After successfully saving Prabowo's company, Hashim Djojohadikusumo also achieved control over the concession of forestry land, around 97 acre, in Central Aceh. The concession pushed him to expand his business to reach 3 e6acre of plantations, forest concessions, coal mines, and oil & gas fields ranging from Aceh to Papua. As of 2014, he was considered a billionaire. As of December 2019, Forbes estimates his net worth at $800 million, making him one of Indonesia's 50 wealthiest individuals.

==Philanthropy==
Hashim has devoted the past twenty years to a variety of pressing social issues in Indonesia. He is the founder of the Arsari Djojohadikusumo Foundation, which was established in honor of his late father, Professor Sumitro Djojohadikusumo, a former Indonesian economist who helped develop the country's modern economy. The Foundation funded The Sumitro Djojohadikusumo Center for Emerging Economies in Southeast Asia (SDCEESEA) at the Center for Strategic and International Studies. The SDCEESEA conducts research on U.S.-Indonesia relations and Southeast Asia. It includes a proactive program to promote deeper understanding and closer relations between the United States and Southeast Asia.

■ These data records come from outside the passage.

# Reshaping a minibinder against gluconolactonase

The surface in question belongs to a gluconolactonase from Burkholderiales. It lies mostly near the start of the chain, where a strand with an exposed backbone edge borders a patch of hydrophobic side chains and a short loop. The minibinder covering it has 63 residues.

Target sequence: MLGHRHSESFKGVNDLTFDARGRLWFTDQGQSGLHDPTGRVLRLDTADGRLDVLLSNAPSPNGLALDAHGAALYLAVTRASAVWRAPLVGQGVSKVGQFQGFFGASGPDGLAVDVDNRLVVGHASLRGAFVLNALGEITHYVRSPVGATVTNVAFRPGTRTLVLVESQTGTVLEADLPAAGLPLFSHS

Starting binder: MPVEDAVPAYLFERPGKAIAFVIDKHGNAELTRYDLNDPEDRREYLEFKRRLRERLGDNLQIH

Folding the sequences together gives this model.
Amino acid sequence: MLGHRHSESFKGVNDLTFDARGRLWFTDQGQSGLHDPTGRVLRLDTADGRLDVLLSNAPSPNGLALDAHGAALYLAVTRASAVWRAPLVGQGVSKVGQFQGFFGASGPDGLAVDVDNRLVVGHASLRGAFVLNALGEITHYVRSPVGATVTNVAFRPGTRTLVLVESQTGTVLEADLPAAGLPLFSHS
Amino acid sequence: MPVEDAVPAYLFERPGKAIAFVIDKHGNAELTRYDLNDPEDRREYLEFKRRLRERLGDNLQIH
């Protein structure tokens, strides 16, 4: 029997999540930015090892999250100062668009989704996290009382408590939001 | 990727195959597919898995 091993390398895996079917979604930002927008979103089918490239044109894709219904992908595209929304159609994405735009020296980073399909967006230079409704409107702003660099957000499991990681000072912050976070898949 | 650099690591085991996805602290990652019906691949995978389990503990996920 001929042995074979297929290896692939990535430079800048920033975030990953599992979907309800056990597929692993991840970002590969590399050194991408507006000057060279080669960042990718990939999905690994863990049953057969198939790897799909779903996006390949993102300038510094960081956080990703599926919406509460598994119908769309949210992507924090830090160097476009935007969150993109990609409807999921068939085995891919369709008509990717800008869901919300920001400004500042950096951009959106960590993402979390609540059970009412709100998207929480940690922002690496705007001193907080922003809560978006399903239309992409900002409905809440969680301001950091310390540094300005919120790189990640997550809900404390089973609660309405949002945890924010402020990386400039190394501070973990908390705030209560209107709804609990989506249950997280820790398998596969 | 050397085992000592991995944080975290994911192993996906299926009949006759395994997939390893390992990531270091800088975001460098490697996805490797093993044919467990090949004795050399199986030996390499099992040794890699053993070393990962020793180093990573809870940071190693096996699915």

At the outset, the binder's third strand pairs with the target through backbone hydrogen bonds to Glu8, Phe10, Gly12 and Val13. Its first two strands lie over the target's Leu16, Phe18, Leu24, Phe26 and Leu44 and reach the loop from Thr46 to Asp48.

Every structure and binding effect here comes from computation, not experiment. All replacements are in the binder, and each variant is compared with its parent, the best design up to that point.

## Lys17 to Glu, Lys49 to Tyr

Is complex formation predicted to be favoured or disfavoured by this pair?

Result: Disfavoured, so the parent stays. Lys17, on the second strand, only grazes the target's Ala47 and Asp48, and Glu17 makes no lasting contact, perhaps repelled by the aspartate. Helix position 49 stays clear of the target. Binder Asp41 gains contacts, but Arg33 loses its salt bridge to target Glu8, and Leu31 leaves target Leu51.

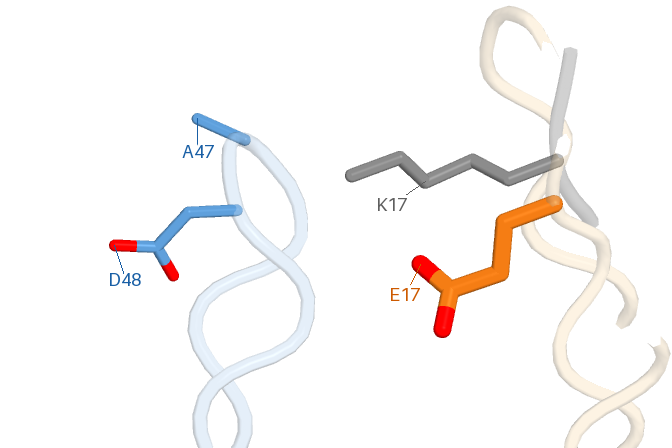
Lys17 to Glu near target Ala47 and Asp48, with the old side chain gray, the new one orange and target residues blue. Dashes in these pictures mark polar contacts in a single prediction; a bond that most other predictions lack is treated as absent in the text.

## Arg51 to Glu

The Arsari Foundation has been collaborating with the Gadjah Mada University since 2007. In 2018 the foundation announced it would provide scholarships to students and lecturers in order to help the university advance the preservation of Javanese culture. Hashim was listed as a Hero of Philanthropy by Forbes Asia in 2011 due to his foundation's ongoing contribution to the preservation of Indonesian heritage.

Other notable achievements include: the backing of programs to save the orangutan and honey bears of Kalimantan (Borneo), and the welfare of the wild elephant population of Sumatra. He is a board member of the Institute for the Preservation of the Indonesian Heritage (Badan Pelestarian Pusaka Indonesia) and the Indonesian Shadow Puppeteers Association (PEPADI). He became the chairman for the Indonesian Chess Association (Percasi) in 2010. Hashim's other interests include equestrian sports, and he is a founding member of the polo association in Indonesia.

==Columnist==
Since early 2014, Hashim has been selected to write an occasional column for the Huffington Post.

==Controversies==
Hashim Djojohadikusumo has been linked to various controversies. In 2002, Hashim Djojohadikusumo was arrested after, allegedly, misusing funds for bailing out collapsed and failed banks, including Hashim's banks, in the BLBI (Liquidity Assistance of Bank of Indonesia).

Hashim Djojohadikusumo is the subject of a tax dispute in Geneva. The tax authorities ask him to pay a tax debt of CHF131 million, which has not yet been paid. Hashim Djojohadikusumo claims that he bankrupted himself by financing the political campaigns of his brother, Prabowo Subianto.

==Personal life==
Hashim is married to Anie Hashim Djojohadikusumo, with whom he has 3 children: Aryo Puspito Setyaki Djojohadikusumo, Rahayu Saraswati Dhirakanya Djojohadikusumo, and Siti Indrawati Djojohadikusumo. Hashim is a convert to Christianity.